In "communism works because the cows are spherical, friction is 0 and gravity is 10" example land sure.
In reality building code is how a huge amount of back handed regulation is done. When the powers that be can't make a particular rule, because of other laws, or because of precedent to the contrary, or because the peasants wouldn't stand for it, what they do is they adopt a ridiculous code and then slap a "can be waived at the discretion of board X" on it. This way they can make the thing they don't like a non-starter economically for most people.
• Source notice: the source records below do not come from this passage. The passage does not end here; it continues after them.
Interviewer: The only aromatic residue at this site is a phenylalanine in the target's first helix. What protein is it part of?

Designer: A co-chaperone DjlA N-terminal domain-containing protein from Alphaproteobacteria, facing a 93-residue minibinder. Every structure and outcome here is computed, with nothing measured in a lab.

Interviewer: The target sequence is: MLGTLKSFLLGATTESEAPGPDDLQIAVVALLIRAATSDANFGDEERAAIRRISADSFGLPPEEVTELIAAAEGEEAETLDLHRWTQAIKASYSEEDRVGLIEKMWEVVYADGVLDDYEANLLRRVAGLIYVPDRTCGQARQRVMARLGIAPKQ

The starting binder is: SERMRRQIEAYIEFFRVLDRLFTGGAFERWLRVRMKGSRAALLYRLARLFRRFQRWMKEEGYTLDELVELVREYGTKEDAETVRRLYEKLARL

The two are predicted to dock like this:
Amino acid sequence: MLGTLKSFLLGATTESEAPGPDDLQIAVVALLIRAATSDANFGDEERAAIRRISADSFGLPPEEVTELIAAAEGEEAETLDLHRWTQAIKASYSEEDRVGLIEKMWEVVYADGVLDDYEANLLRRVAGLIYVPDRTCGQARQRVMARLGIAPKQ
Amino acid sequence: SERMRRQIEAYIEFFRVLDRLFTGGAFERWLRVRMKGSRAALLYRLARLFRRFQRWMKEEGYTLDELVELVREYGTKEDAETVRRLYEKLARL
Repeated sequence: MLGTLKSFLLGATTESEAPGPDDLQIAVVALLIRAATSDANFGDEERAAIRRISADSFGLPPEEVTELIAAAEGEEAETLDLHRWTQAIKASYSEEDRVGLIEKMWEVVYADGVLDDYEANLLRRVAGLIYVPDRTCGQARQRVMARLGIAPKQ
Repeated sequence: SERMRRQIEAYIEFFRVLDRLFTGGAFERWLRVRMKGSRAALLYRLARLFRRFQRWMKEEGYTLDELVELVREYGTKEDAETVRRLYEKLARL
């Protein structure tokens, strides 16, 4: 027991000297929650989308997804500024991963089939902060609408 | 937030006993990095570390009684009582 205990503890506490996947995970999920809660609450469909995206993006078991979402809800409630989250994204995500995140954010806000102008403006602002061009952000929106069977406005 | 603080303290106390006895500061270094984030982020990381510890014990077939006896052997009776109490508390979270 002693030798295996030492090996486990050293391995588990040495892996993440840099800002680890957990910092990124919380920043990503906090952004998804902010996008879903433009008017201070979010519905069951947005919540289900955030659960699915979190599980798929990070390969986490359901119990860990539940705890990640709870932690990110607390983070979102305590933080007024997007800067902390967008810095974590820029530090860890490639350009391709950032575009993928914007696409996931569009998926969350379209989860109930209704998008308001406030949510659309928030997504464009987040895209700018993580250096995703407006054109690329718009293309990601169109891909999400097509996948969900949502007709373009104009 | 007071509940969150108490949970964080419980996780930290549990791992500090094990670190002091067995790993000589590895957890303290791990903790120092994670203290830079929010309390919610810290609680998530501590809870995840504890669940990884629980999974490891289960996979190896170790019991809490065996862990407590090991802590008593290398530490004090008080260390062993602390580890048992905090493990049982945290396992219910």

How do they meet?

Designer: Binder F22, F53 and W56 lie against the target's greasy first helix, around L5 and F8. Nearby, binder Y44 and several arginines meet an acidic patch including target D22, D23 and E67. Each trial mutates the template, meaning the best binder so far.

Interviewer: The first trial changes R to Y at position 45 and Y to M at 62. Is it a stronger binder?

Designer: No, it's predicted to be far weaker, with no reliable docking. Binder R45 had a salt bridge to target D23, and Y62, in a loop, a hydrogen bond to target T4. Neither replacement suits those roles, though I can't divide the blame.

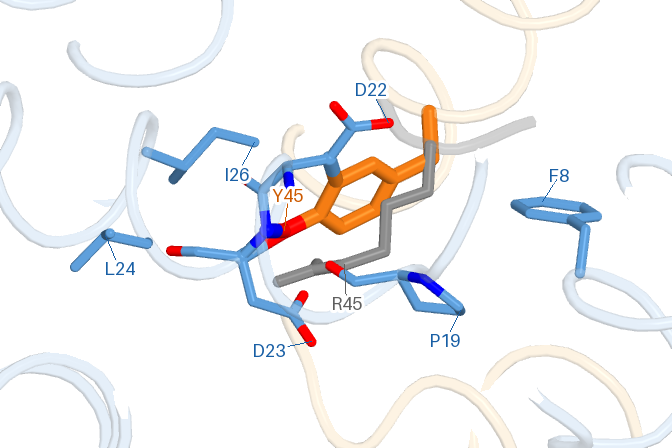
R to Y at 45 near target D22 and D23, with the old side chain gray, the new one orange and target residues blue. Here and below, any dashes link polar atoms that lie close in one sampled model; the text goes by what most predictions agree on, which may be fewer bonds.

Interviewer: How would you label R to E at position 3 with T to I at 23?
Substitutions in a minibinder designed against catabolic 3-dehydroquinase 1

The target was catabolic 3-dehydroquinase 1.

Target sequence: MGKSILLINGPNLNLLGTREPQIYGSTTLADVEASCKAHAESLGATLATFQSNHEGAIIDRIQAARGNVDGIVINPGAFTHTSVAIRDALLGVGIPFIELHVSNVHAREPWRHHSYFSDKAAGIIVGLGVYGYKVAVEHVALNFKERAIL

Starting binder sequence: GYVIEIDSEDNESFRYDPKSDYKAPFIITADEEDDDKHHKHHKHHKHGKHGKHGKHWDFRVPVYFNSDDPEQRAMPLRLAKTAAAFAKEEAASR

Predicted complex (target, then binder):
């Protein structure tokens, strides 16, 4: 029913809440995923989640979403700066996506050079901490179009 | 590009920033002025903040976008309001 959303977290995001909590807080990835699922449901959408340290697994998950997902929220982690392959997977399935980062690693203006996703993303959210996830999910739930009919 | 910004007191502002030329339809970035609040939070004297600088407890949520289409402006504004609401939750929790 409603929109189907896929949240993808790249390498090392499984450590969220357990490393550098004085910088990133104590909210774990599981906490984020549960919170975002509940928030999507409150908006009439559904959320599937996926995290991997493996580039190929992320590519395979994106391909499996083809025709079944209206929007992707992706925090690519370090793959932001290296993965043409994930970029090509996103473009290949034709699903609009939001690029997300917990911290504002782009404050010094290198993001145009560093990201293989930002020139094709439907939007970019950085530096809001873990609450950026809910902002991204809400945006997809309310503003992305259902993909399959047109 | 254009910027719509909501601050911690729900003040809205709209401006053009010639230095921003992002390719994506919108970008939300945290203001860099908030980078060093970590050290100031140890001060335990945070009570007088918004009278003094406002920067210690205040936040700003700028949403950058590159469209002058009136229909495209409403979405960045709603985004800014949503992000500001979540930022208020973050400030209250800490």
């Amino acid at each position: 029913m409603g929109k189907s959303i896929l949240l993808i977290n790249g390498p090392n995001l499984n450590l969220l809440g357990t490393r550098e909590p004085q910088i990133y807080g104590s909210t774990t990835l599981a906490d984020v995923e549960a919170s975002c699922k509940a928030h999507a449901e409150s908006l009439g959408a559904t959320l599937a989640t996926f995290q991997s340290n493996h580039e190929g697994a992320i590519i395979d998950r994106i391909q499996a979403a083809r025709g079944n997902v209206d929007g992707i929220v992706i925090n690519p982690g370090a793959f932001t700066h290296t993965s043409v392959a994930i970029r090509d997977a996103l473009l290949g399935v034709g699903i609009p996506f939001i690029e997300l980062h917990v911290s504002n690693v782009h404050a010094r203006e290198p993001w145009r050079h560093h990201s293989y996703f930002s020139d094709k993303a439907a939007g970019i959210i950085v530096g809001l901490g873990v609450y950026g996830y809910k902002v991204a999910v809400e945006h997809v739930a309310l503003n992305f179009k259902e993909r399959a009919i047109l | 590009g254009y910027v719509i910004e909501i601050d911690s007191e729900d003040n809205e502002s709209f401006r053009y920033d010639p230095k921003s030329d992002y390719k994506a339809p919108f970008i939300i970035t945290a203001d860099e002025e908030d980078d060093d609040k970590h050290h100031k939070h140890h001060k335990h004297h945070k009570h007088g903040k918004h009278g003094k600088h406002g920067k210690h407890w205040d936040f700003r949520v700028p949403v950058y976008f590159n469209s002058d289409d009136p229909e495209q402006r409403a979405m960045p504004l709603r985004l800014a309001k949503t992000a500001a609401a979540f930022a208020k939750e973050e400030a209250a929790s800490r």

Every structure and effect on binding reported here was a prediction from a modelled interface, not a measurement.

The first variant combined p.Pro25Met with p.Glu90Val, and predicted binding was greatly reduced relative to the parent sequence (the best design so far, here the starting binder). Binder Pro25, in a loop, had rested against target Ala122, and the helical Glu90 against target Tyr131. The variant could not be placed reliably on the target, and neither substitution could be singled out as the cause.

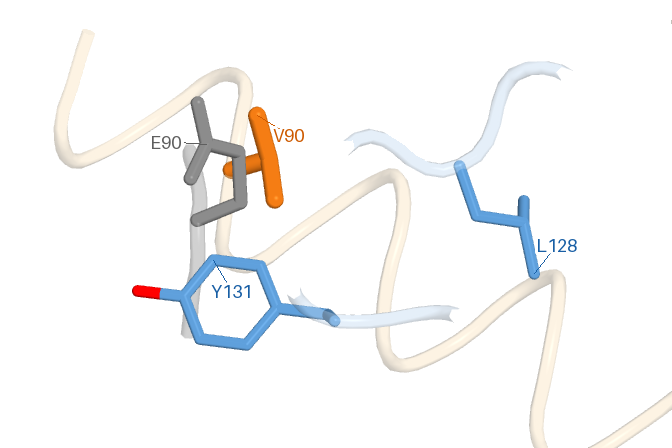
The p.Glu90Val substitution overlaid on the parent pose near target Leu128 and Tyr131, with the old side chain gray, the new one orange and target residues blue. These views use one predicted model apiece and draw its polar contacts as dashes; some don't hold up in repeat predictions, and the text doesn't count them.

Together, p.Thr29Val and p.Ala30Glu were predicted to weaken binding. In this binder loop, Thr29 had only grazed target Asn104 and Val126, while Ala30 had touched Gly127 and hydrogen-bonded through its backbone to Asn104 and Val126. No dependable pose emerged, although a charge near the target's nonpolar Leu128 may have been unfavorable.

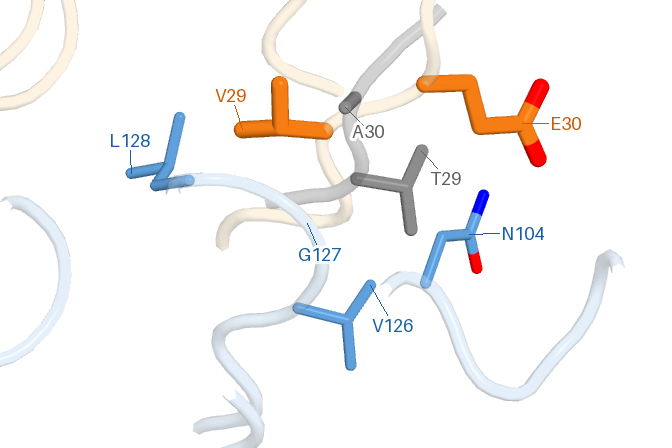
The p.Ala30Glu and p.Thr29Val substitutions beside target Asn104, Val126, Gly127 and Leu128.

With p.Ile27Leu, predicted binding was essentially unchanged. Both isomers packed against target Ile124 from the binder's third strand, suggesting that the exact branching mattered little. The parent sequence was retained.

In my city you can park a semi trailer as storage. But it counts as a "structure" and because it's not a commercially manufactured shed, car port, stick framed garage or litany of other exemptions you have to go through the "everything else" process which includes all the "normal code shit" that any other non-exempt structure would hav to go through like an engineered foundation and snow loads and all sorts of other stuff that's just inappropriate. They have a similar set of BS they use to prevent DIYers from erecting kit buildings.
That's the simplistic view but not true in reality. Where I live the zoning law itself creates code exceptions -- for instance where I live my zone explicitly says there is no enforcement mechanism for codes, which effectively makes the building code (redefined as, essentially nothing) part of the zoning.
So zoning can turn de jure code requirements into de facto nulled or altered.